__PROVIDED ENTRIES__
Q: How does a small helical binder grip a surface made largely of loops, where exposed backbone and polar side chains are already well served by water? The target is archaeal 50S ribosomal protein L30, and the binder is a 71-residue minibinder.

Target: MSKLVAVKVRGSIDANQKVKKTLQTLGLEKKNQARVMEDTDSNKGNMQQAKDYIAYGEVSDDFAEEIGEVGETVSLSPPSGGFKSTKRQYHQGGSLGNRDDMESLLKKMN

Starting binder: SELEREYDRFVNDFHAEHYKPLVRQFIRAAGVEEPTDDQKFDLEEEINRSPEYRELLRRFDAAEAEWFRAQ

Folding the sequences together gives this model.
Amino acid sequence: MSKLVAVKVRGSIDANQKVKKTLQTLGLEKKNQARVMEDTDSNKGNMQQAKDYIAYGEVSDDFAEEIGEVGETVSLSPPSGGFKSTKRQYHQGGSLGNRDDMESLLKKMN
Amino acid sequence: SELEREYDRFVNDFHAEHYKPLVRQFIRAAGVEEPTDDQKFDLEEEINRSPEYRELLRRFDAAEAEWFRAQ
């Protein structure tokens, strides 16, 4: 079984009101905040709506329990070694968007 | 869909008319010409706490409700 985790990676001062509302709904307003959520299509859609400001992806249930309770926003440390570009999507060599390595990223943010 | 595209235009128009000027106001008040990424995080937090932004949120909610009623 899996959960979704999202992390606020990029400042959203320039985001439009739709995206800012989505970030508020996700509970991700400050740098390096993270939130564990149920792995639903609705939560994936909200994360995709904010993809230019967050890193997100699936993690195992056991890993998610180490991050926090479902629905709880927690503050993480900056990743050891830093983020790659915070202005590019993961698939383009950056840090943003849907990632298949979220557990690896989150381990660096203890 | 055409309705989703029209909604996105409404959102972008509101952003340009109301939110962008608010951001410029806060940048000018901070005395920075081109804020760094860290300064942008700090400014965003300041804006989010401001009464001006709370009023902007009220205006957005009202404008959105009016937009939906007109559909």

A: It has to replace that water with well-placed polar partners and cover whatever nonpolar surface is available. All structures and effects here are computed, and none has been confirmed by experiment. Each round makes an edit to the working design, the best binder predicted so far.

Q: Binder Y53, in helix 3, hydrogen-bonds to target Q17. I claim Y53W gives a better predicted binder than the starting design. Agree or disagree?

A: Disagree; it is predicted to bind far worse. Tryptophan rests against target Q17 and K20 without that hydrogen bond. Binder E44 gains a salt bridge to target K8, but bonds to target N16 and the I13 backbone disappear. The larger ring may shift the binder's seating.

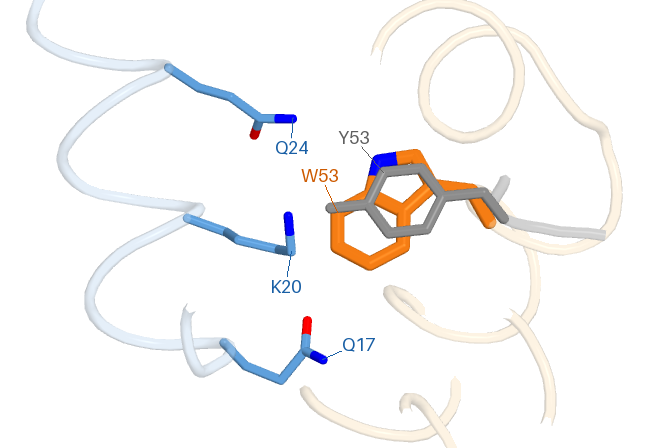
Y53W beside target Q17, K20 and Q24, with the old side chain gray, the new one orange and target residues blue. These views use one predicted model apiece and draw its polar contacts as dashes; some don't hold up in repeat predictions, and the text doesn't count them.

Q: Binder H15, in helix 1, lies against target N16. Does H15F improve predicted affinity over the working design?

__WORK ITEM__
Reproduce the records above word for word, without the images.

__YOUR SOLUTION__
Q: How does a small helical binder grip a surface made largely of loops, where exposed backbone and polar side chains are already well served by water? The target is archaeal 50S ribosomal protein L30, and the binder is a 71-residue minibinder.

Target: MSKLVAVKVRGSIDANQKVKKTLQTLGLEKKNQARVMEDTDSNKGNMQQAKDYIAYGEVSDDFAEEIGEVGETVSLSPPSGGFKSTKRQYHQGGSLGNRDDMESLLKKMN

Starting binder: SELEREYDRFVNDFHAEHYKPLVRQFIRAAGVEEPTDDQKFDLEEEINRSPEYRELLRRFDAAEAEWFRAQ

Folding the sequences together gives this model.
Amino acid sequence: MSKLVAVKVRGSIDANQKVKKTLQTLGLEKKNQARVMEDTDSNKGNMQQAKDYIAYGEVSDDFAEEIGEVGETVSLSPPSGGFKSTKRQYHQGGSLGNRDDMESLLKKMN
Amino acid sequence: SELEREYDRFVNDFHAEHYKPLVRQFIRAAGVEEPTDDQKFDLEEEINRSPEYRELLRRFDAAEAEWFRAQ
């Protein structure tokens, strides 16, 4: 079984009101905040709506329990070694968007 | 869909008319010409706490409700 985790990676001062509302709904307003959520299509859609400001992806249930309770926003440390570009999507060599390595990223943010 | 595209235009128009000027106001008040990424995080937090932004949120909610009623 899996959960979704999202992390606020990029400042959203320039985001439009739709995206800012989505970030508020996700509970991700400050740098390096993270939130564990149920792995639903609705939560994936909200994360995709904010993809230019967050890193997100699936993690195992056991890993998610180490991050926090479902629905709880927690503050993480900056990743050891830093983020790659915070202005590019993961698939383009950056840090943003849907990632298949979220557990690896989150381990660096203890 | 055409309705989703029209909604996105409404959102972008509101952003340009109301939110962008608010951001410029806060940048000018901070005395920075081109804020760094860290300064942008700090400014965003300041804006989010401001009464001006709370009023902007009220205006957005009202404008959105009016937009939906007109559909």

A: It has to replace that water with well-placed polar partners and cover whatever nonpolar surface is available. All structures and effects here are computed, and none has been confirmed by experiment. Each round makes an edit to the working design, the best binder predicted so far.

Q: Binder Y53, in helix 3, hydrogen-bonds to target Q17. I claim Y53W gives a better predicted binder than the starting design. Agree or disagree?

A: Disagree; it is predicted to bind far worse. Tryptophan rests against target Q17 and K20 without that hydrogen bond. Binder E44 gains a salt bridge to target K8, but bonds to target N16 and the I13 backbone disappear. The larger ring may shift the binder's seating.

Y53W beside target Q17, K20 and Q24, with the old side chain gray, the new one orange and target residues blue. These views use one predicted model apiece and draw its polar contacts as dashes; some don't hold up in repeat predictions, and the text doesn't count them.

Q: Binder H15, in helix 1, lies against target N16. Does H15F improve predicted affinity over the working design?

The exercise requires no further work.